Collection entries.

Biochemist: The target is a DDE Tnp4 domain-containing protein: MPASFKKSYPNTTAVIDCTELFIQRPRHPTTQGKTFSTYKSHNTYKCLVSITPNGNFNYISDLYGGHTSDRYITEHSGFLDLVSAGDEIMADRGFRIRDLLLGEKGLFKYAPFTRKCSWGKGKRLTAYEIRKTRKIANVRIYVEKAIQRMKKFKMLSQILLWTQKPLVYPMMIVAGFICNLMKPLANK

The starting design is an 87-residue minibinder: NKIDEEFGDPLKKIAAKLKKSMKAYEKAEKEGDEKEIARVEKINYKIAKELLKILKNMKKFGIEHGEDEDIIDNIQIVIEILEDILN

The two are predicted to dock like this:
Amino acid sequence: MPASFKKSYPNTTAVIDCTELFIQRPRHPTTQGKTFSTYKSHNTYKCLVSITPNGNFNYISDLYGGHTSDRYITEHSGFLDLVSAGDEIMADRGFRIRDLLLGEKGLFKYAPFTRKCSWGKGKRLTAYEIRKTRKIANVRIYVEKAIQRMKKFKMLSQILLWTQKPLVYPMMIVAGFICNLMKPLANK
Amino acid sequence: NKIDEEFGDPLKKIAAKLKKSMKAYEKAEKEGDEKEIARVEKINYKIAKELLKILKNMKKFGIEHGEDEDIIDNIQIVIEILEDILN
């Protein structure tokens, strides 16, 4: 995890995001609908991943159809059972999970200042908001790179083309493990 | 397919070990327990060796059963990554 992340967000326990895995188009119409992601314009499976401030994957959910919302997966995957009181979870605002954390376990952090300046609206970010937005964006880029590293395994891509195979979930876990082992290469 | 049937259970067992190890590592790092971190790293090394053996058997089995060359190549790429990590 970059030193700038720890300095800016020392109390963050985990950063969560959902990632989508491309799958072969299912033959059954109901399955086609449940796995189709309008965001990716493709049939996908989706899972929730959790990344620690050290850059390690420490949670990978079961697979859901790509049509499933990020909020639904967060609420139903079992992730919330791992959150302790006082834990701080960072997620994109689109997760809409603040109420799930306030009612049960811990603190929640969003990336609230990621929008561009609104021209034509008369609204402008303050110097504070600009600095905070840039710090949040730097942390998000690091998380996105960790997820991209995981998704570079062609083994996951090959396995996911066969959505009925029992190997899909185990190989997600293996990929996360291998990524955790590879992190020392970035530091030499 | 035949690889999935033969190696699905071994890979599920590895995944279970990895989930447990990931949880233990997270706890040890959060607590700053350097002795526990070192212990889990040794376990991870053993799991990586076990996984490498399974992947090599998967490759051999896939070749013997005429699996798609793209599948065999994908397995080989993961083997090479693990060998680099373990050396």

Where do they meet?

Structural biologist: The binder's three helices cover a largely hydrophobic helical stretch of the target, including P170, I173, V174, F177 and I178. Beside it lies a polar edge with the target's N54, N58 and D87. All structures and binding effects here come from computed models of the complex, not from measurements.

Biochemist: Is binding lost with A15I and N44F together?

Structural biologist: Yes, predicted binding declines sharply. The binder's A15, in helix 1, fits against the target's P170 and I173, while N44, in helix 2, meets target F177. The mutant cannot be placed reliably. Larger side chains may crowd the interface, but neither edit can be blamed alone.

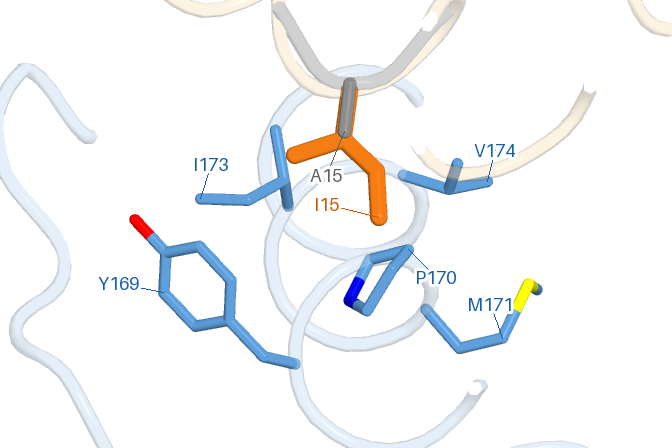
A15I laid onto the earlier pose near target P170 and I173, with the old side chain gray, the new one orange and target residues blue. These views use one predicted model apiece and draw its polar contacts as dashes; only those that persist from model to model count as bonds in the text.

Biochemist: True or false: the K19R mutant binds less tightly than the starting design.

WHAT YOU WILL DO.
Please leave out the pictures while you copy exactly the lines from the one containing "Where do they meet?" through the end of the records.

SOLUTION BELOW.
Where do they meet?

Structural biologist: The binder's three helices cover a largely hydrophobic helical stretch of the target, including P170, I173, V174, F177 and I178. Beside it lies a polar edge with the target's N54, N58 and D87. All structures and binding effects here come from computed models of the complex, not from measurements.

Biochemist: Is binding lost with A15I and N44F together?

Structural biologist: Yes, predicted binding declines sharply. The binder's A15, in helix 1, fits against the target's P170 and I173, while N44, in helix 2, meets target F177. The mutant cannot be placed reliably. Larger side chains may crowd the interface, but neither edit can be blamed alone.

A15I laid onto the earlier pose near target P170 and I173, with the old side chain gray, the new one orange and target residues blue. These views use one predicted model apiece and draw its polar contacts as dashes; only those that persist from model to model count as bonds in the text.

Biochemist: True or false: the K19R mutant binds less tightly than the starting design.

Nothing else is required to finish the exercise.